带着厚重镜片的主治医师如实回答,随手摘下乳白色的胶皮手套:“不过依照检查的结果推断,您的大脑会对一些特定的频率做出额外反馈,导致您在听到一些响动时,脑内进行多余的记录和重播工作,与鼓膜正在接收的信号重叠,就形成了感官上的回声效果。”
将手套放在一边,他饶有兴致地看向我。
“测试结果而言,大部分的刺激源是人声,您自身有总结出什么规律吗?”
“……”
测谎原理认为,人说谎时的声调,血压,呼吸频率与常态相比,有着不容忽视的显著差别。
我缓缓眨动着眼睛。
“……没有。”
即便是自己的声音,也能产生微弱的眩晕。
“是吗。”
像是没有注意到异常,主治医师平稳地接话,他从我身上移开视线,自抽屉中拿出一支钢笔,思考片刻,在病历本上龙飞凤舞地签下几行字。

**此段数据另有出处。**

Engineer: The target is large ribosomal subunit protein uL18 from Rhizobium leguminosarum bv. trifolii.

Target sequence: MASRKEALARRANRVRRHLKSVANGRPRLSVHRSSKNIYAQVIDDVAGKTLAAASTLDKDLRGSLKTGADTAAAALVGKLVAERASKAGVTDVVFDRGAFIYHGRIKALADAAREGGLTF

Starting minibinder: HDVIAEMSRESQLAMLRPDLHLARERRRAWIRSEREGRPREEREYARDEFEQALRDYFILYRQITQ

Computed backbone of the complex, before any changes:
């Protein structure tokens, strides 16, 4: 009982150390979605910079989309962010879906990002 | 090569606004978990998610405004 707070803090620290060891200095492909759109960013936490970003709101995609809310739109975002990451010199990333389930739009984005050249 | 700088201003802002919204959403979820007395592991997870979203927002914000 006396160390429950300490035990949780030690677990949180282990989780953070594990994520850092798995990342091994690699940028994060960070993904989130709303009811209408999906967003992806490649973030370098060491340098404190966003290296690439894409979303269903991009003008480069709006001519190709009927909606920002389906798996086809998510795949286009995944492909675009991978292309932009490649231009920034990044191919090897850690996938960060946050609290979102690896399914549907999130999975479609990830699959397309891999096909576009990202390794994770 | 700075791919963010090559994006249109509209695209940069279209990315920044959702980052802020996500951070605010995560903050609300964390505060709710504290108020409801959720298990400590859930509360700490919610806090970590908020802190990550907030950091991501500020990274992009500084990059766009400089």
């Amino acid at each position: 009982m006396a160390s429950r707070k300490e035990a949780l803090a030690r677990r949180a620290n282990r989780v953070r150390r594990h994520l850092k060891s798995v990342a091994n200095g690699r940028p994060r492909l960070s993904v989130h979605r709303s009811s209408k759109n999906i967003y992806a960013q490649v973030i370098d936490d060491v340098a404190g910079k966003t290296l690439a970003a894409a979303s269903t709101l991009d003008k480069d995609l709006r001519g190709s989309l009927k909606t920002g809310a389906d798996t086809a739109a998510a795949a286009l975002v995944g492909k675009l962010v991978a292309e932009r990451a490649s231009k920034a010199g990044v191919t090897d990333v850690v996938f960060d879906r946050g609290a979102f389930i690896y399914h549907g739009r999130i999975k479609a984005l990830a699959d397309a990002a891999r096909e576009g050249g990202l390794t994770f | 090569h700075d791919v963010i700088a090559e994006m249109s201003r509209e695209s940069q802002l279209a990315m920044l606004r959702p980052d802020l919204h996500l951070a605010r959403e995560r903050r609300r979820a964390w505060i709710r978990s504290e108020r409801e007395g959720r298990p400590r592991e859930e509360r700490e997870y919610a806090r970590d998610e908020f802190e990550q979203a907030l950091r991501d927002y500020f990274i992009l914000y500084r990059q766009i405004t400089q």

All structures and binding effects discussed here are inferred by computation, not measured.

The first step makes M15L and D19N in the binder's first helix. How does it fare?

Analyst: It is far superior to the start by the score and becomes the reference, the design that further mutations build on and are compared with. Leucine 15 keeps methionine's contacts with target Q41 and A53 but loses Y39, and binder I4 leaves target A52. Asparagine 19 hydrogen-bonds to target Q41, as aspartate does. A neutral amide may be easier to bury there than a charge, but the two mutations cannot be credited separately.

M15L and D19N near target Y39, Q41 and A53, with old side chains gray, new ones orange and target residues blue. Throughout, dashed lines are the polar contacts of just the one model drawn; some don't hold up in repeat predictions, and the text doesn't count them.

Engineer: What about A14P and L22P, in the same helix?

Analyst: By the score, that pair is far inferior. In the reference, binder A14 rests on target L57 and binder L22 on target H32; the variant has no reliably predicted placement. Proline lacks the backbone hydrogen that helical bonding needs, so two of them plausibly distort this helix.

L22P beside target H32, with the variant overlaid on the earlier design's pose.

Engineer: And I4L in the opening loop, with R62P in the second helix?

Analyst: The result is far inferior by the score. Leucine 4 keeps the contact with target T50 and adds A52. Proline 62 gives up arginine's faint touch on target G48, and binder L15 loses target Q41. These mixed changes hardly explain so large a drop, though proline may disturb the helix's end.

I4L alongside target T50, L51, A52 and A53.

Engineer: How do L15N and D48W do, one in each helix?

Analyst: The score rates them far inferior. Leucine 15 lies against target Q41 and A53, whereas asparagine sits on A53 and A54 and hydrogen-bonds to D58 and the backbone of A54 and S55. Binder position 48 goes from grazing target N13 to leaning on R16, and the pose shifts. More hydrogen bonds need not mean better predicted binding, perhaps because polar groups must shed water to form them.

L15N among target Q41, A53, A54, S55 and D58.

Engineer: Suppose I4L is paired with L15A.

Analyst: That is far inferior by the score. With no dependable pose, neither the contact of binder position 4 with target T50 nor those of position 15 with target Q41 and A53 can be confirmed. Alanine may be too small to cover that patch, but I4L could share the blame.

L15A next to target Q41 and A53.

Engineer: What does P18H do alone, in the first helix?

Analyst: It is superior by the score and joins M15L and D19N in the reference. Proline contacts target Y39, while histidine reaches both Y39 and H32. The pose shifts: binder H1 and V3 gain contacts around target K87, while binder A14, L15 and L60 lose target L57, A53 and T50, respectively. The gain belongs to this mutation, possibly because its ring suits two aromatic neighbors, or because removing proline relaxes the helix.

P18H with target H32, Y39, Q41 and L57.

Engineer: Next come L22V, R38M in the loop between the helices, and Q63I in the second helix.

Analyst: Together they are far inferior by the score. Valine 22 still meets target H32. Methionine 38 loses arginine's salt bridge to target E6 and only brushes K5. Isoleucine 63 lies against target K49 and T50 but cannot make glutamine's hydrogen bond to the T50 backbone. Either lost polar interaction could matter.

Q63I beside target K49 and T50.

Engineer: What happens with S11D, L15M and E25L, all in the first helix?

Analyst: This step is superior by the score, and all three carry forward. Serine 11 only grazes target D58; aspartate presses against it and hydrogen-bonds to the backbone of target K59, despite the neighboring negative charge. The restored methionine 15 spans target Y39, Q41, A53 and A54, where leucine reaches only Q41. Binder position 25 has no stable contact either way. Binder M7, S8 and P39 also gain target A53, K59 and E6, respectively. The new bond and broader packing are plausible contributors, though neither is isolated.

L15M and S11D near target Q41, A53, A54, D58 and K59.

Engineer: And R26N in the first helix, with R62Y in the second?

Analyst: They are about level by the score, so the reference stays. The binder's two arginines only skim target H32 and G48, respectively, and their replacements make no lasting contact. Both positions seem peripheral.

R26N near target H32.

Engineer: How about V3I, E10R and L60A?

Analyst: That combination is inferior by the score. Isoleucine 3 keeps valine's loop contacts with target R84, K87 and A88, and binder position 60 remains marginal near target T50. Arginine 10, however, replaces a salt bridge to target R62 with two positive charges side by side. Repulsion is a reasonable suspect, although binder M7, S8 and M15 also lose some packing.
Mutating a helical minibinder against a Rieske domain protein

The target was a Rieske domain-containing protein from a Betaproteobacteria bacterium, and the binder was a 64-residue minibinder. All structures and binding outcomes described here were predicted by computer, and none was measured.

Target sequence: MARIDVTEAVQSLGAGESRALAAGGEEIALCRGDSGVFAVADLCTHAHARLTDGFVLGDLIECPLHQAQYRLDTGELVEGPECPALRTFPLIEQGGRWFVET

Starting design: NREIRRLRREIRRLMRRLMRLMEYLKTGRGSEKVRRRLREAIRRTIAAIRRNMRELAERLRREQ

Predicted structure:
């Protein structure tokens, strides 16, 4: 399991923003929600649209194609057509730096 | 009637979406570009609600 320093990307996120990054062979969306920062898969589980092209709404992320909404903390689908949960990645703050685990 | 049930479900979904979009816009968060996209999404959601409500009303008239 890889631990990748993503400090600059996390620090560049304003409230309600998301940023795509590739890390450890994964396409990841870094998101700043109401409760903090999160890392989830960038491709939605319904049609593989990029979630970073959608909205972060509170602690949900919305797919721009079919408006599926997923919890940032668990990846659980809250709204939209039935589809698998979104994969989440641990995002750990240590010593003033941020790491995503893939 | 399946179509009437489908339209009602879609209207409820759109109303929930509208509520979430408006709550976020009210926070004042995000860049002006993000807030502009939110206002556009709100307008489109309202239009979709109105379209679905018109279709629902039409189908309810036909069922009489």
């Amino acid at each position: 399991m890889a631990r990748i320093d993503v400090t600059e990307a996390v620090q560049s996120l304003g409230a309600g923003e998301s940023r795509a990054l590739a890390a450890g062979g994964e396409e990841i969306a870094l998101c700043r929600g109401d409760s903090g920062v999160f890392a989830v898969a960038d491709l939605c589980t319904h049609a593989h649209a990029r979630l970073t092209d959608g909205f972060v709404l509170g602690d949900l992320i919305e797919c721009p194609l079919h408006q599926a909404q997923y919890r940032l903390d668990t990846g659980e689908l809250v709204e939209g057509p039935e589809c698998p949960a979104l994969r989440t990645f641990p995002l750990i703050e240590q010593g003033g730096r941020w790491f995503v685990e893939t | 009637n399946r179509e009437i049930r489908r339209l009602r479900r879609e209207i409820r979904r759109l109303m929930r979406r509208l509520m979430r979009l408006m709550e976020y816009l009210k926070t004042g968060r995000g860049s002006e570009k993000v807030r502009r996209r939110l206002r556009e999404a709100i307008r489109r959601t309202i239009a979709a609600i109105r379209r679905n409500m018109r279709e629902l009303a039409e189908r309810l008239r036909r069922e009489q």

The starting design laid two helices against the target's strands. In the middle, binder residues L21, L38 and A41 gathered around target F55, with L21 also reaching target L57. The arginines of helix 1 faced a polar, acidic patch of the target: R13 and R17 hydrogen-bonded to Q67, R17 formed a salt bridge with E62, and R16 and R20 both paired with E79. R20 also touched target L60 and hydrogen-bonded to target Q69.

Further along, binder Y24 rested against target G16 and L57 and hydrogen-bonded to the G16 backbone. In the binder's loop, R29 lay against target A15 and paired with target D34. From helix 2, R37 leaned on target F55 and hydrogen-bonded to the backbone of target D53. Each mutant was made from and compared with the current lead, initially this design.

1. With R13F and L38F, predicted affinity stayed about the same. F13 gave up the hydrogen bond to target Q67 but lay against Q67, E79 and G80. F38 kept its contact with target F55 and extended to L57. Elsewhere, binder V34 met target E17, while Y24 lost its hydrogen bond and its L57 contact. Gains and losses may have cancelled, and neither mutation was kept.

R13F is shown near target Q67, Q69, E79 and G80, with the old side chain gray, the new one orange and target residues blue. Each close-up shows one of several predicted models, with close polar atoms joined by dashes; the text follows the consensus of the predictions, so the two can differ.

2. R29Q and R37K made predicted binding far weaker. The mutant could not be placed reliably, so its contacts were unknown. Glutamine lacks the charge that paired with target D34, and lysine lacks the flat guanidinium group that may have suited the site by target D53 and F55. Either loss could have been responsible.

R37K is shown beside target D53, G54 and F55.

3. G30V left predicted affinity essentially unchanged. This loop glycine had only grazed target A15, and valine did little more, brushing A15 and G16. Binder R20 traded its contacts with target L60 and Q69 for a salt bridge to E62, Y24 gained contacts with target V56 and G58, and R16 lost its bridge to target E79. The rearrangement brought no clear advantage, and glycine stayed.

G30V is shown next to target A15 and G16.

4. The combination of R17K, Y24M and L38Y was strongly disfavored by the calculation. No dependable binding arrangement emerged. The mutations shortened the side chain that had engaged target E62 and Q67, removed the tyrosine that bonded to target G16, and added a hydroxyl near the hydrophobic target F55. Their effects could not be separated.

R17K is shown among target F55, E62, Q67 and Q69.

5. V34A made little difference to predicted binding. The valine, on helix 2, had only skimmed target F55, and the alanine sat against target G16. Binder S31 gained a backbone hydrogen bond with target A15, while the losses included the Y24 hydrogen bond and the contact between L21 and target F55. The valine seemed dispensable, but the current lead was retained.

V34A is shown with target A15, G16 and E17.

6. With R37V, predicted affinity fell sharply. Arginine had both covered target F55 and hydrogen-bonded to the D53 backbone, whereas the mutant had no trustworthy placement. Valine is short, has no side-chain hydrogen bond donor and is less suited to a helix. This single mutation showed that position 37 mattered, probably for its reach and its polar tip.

“非常罕见的病症,但我有信心为您制定合适的治疗方案,如同您的母亲调查到的那样,在东京——日本的范围内,没有比我们更好的团队了。”
收起笔,他站起来,朝我伸出一只手。
“尊贵的小姐,希望您早日康复。”
而心理学家认为,一个正常人平均每天要说二十五个谎言,多数时候出于无意识的维持社交氛围,抑或自我保护,比如“没关系”,“下次再联络”,或者“别担心,你看起来棒极了。”
我站起来,忍着生理性的呕吐感和他握手。
所有那些微弱的,异常的频率,唇瓣开合的弧度,散布在空气中的吐息,经过大脑的判定,清晰明了地告诉我。
——是谎言。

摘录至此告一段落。